Now on this slide, we have our expectations for 2021. Taking a look at the details. We expect net complex refining margin to average between the range of 0 to $0.50 per barrel in 2021. We expect Tupras net refining margin to materialize somewhere between $2.50 to $3.50 per barrel in 2021. Regarding operations, we now expect 25 million to 26 million tons of production, revising down from 26 million to 27 million, mainly due to lower bitumen production as a consequence of lower demand compared to our initial estimates.

Accordingly, we expect capacity utilization to be between a range of 85% to 90%. Our expectations of sales for the whole year did not change, which is within the range of 26 million to 27 million tons. We target about USD 200 million of consolidated CapEx for the whole year. We will spend 4% of petrol energy efficiency and environmental projects.

In the light of our revised guidance for 2021, we would like to sum up some of the key figures in the first half and compare them with our latest expectations. We had a net refining margin of $3.30 per barrel in the first half, which is in the range of our full year guidance range of $2.50 to $3.50 per barrel. Net refining margin was at $0 per barrel in the first half. That is the low end of our guidance range of $0.0 to $0.50 per barrel. Capacity utilization increased to 78% in the first half, with plant and capacity utilization rate in the second half. It is below the full year guidance range of 85% to 90%, mainly due to maintenance shutdown in Izmit in the first quarter. We continue to expect better utilization rates for the remaining quarters of the year.
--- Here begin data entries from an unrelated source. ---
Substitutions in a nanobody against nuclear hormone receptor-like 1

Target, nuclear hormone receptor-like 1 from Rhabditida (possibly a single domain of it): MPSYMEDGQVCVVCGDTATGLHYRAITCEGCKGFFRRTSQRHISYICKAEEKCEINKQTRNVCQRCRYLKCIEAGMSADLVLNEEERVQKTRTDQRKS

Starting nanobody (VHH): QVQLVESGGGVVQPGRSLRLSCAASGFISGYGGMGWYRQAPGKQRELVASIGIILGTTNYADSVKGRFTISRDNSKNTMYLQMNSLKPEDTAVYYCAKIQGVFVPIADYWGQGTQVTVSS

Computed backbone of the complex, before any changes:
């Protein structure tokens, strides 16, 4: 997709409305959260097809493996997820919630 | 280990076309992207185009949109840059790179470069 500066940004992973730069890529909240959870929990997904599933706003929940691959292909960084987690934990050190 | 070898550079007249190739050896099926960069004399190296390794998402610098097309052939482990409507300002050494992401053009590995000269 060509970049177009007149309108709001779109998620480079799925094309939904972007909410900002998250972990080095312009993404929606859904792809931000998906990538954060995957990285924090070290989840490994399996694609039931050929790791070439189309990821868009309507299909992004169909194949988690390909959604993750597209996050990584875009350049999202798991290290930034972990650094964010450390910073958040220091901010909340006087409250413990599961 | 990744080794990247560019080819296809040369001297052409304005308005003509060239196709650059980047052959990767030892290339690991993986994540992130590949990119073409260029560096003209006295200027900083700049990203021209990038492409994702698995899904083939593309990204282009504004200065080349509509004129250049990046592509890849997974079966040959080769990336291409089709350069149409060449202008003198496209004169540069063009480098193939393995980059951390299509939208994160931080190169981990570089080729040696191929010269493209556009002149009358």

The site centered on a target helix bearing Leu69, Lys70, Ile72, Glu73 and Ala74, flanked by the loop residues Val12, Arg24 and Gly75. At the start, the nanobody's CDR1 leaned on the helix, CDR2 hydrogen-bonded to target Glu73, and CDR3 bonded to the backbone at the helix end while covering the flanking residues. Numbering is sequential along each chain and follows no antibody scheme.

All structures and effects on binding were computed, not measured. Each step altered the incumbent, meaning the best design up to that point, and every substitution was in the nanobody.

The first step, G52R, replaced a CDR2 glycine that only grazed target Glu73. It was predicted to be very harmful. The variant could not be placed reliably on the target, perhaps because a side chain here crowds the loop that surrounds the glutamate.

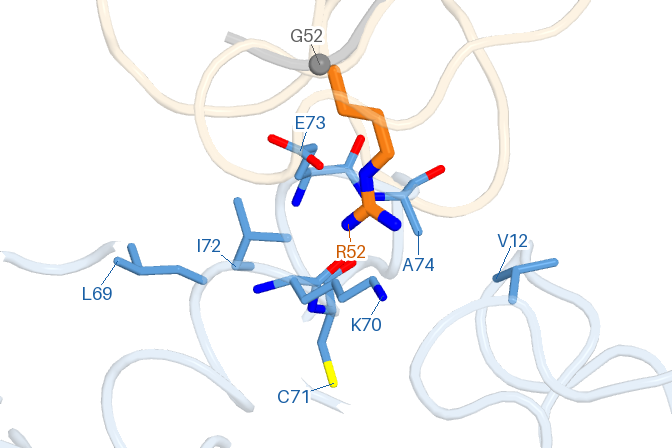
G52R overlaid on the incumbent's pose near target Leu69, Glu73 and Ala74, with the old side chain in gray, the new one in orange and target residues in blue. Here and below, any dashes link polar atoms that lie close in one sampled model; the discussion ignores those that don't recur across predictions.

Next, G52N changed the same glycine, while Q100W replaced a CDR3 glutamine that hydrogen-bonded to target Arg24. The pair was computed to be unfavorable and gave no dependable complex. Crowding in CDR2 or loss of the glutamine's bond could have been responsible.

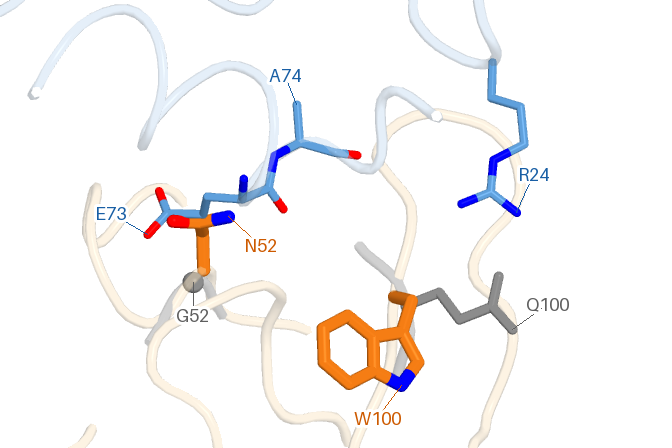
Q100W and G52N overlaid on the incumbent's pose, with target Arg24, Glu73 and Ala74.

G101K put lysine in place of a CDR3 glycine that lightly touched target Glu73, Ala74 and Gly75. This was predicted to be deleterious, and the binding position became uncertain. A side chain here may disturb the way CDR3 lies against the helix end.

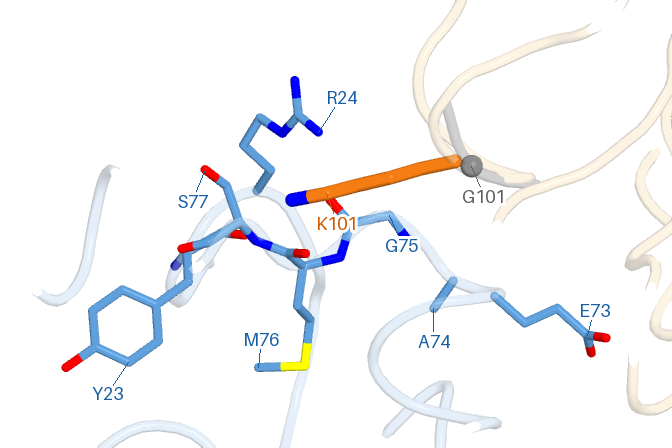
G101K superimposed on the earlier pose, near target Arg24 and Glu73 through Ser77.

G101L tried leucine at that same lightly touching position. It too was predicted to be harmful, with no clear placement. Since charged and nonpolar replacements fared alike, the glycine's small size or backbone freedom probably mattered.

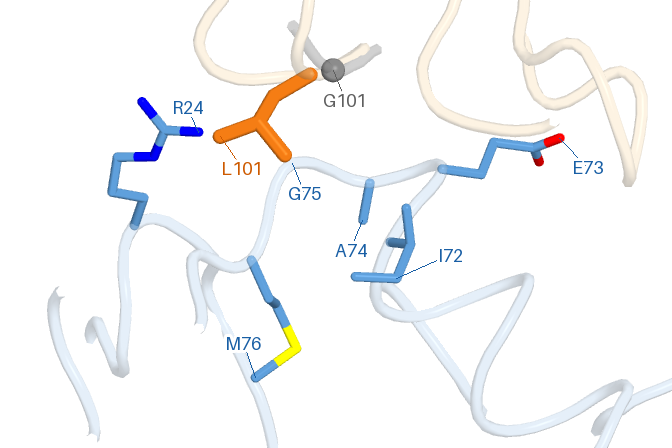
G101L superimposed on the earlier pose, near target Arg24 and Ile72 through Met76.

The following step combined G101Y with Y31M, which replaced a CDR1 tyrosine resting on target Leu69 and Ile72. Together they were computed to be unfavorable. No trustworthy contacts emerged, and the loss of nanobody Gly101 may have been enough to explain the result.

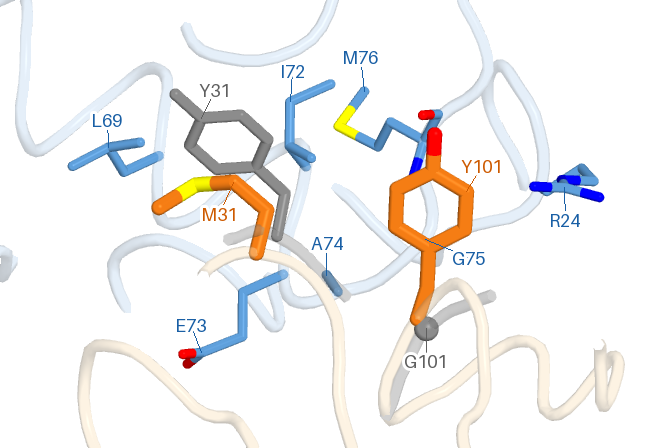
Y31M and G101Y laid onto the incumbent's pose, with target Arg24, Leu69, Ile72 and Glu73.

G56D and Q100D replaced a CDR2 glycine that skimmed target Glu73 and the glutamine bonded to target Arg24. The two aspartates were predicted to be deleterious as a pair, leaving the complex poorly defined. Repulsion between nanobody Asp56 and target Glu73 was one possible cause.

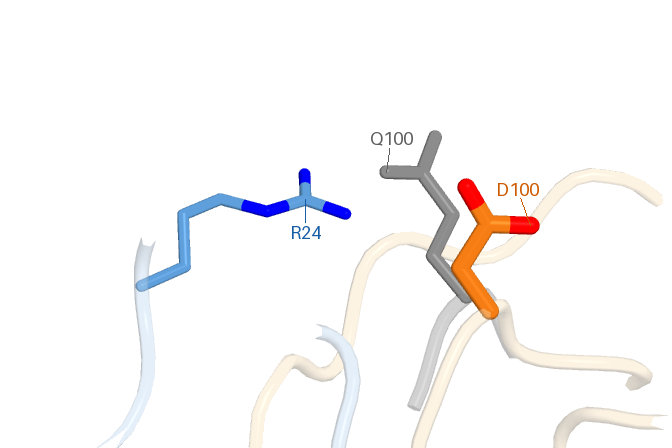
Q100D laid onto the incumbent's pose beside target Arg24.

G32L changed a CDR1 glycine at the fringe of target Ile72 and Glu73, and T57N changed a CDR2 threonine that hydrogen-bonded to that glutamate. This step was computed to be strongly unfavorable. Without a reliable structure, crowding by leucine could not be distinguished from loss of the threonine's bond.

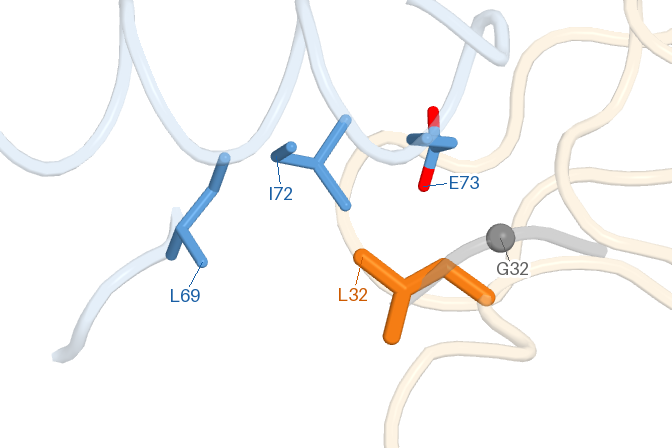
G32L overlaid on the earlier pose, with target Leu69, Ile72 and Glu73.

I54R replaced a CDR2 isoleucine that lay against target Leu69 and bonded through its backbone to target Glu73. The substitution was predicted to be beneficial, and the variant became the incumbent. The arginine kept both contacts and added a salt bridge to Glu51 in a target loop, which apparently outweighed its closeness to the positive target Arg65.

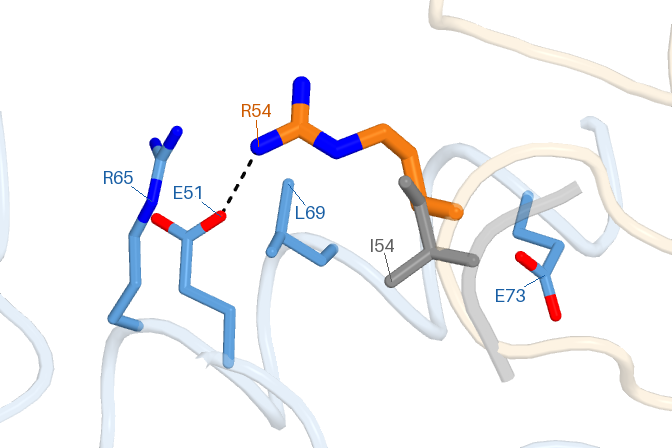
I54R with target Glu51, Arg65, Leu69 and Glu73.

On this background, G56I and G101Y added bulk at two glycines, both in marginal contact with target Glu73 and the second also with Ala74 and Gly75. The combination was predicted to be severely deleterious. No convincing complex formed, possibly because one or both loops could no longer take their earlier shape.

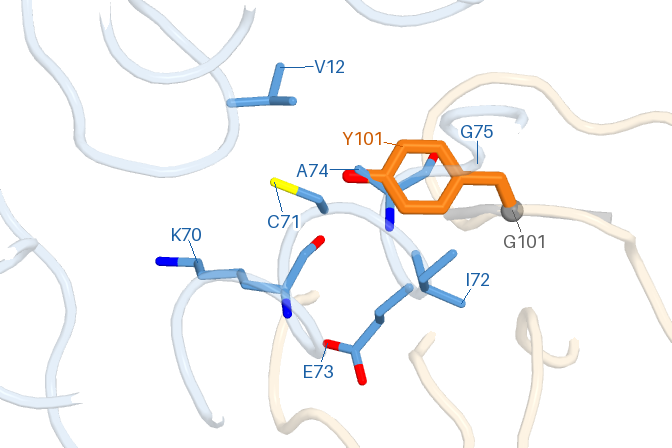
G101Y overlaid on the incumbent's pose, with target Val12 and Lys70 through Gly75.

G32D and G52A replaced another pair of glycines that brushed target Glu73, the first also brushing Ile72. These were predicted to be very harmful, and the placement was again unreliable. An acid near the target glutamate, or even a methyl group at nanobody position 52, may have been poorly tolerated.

In the second quarter, we produced 6.5 million tons and sold 6.9 million tons. Accordingly, first half production and sales summed up to 11.1 million tons and 11.8 million tons, respectively. We have spent sales [indiscernible] in the U.S. sales for total investments in 2020, keeping our guidance at USD 200 million for the whole year. We have spent about 51% of our CapEx in sustainability-focused investments in the first half of 2021, higher than our guidance of 40% for the whole year. This is all from us.